▸ **WHAT YOU ARE ASKED TO DO**:
Would you return the data exactly as given, except for its pictures?

▸ **EXERCISE MATERIALS**:
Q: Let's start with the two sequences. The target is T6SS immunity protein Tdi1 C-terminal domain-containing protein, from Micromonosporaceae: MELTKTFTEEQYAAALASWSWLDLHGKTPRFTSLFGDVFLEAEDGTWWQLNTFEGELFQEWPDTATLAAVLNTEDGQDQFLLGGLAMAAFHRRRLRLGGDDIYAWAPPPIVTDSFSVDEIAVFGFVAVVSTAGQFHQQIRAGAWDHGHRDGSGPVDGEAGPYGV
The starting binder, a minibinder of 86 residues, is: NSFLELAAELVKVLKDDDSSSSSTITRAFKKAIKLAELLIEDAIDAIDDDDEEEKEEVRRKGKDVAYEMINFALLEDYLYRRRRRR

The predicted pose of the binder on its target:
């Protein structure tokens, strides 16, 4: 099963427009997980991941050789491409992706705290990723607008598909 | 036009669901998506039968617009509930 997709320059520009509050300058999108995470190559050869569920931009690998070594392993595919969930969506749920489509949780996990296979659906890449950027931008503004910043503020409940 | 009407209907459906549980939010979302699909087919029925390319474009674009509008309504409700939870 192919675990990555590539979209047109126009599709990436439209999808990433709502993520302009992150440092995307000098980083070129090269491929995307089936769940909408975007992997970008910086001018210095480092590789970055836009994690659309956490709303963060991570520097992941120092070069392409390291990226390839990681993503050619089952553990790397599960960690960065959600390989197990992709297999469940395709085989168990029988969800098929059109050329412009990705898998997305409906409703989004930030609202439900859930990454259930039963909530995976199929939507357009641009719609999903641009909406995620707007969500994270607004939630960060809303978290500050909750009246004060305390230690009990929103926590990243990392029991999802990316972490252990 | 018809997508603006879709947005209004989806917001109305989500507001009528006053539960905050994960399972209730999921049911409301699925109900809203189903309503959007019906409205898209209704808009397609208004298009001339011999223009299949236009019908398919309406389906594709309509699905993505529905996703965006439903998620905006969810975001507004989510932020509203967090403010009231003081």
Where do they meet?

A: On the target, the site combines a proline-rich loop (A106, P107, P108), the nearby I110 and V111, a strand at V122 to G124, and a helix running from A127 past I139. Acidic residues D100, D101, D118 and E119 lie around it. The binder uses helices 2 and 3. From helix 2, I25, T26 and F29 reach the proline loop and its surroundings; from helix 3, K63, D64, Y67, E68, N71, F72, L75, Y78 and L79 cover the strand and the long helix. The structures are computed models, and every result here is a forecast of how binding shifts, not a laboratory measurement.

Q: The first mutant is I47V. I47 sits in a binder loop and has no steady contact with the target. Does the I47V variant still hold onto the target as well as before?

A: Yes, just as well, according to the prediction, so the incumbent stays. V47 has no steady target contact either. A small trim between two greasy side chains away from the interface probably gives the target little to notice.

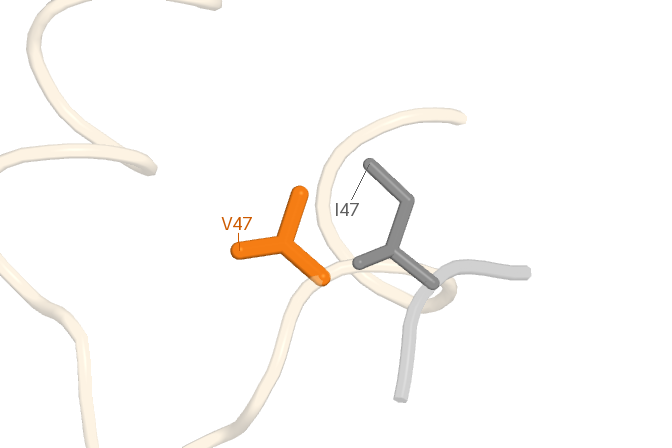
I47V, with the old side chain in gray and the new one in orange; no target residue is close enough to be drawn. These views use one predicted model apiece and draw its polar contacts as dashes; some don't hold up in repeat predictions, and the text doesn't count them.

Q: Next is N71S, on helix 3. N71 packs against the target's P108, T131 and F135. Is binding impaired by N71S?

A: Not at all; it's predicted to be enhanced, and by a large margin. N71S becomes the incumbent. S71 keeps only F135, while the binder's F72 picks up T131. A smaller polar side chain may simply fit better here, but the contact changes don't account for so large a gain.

▸ **YOUR SOLUTION**:
Q: Let's start with the two sequences. The target is T6SS immunity protein Tdi1 C-terminal domain-containing protein, from Micromonosporaceae: MELTKTFTEEQYAAALASWSWLDLHGKTPRFTSLFGDVFLEAEDGTWWQLNTFEGELFQEWPDTATLAAVLNTEDGQDQFLLGGLAMAAFHRRRLRLGGDDIYAWAPPPIVTDSFSVDEIAVFGFVAVVSTAGQFHQQIRAGAWDHGHRDGSGPVDGEAGPYGV
The starting binder, a minibinder of 86 residues, is: NSFLELAAELVKVLKDDDSSSSSTITRAFKKAIKLAELLIEDAIDAIDDDDEEEKEEVRRKGKDVAYEMINFALLEDYLYRRRRRR

The predicted pose of the binder on its target:
């Protein structure tokens, strides 16, 4: 099963427009997980991941050789491409992706705290990723607008598909 | 036009669901998506039968617009509930 997709320059520009509050300058999108995470190559050869569920931009690998070594392993595919969930969506749920489509949780996990296979659906890449950027931008503004910043503020409940 | 009407209907459906549980939010979302699909087919029925390319474009674009509008309504409700939870 192919675990990555590539979209047109126009599709990436439209999808990433709502993520302009992150440092995307000098980083070129090269491929995307089936769940909408975007992997970008910086001018210095480092590789970055836009994690659309956490709303963060991570520097992941120092070069392409390291990226390839990681993503050619089952553990790397599960960690960065959600390989197990992709297999469940395709085989168990029988969800098929059109050329412009990705898998997305409906409703989004930030609202439900859930990454259930039963909530995976199929939507357009641009719609999903641009909406995620707007969500994270607004939630960060809303978290500050909750009246004060305390230690009990929103926590990243990392029991999802990316972490252990 | 018809997508603006879709947005209004989806917001109305989500507001009528006053539960905050994960399972209730999921049911409301699925109900809203189903309503959007019906409205898209209704808009397609208004298009001339011999223009299949236009019908398919309406389906594709309509699905993505529905996703965006439903998620905006969810975001507004989510932020509203967090403010009231003081």
Where do they meet?

A: On the target, the site combines a proline-rich loop (A106, P107, P108), the nearby I110 and V111, a strand at V122 to G124, and a helix running from A127 past I139. Acidic residues D100, D101, D118 and E119 lie around it. The binder uses helices 2 and 3. From helix 2, I25, T26 and F29 reach the proline loop and its surroundings; from helix 3, K63, D64, Y67, E68, N71, F72, L75, Y78 and L79 cover the strand and the long helix. The structures are computed models, and every result here is a forecast of how binding shifts, not a laboratory measurement.

Q: The first mutant is I47V. I47 sits in a binder loop and has no steady contact with the target. Does the I47V variant still hold onto the target as well as before?

A: Yes, just as well, according to the prediction, so the incumbent stays. V47 has no steady target contact either. A small trim between two greasy side chains away from the interface probably gives the target little to notice.

I47V, with the old side chain in gray and the new one in orange; no target residue is close enough to be drawn. These views use one predicted model apiece and draw its polar contacts as dashes; some don't hold up in repeat predictions, and the text doesn't count them.

Q: Next is N71S, on helix 3. N71 packs against the target's P108, T131 and F135. Is binding impaired by N71S?

A: Not at all; it's predicted to be enhanced, and by a large margin. N71S becomes the incumbent. S71 keeps only F135, while the binder's F72 picks up T131. A smaller polar side chain may simply fit better here, but the contact changes don't account for so large a gain.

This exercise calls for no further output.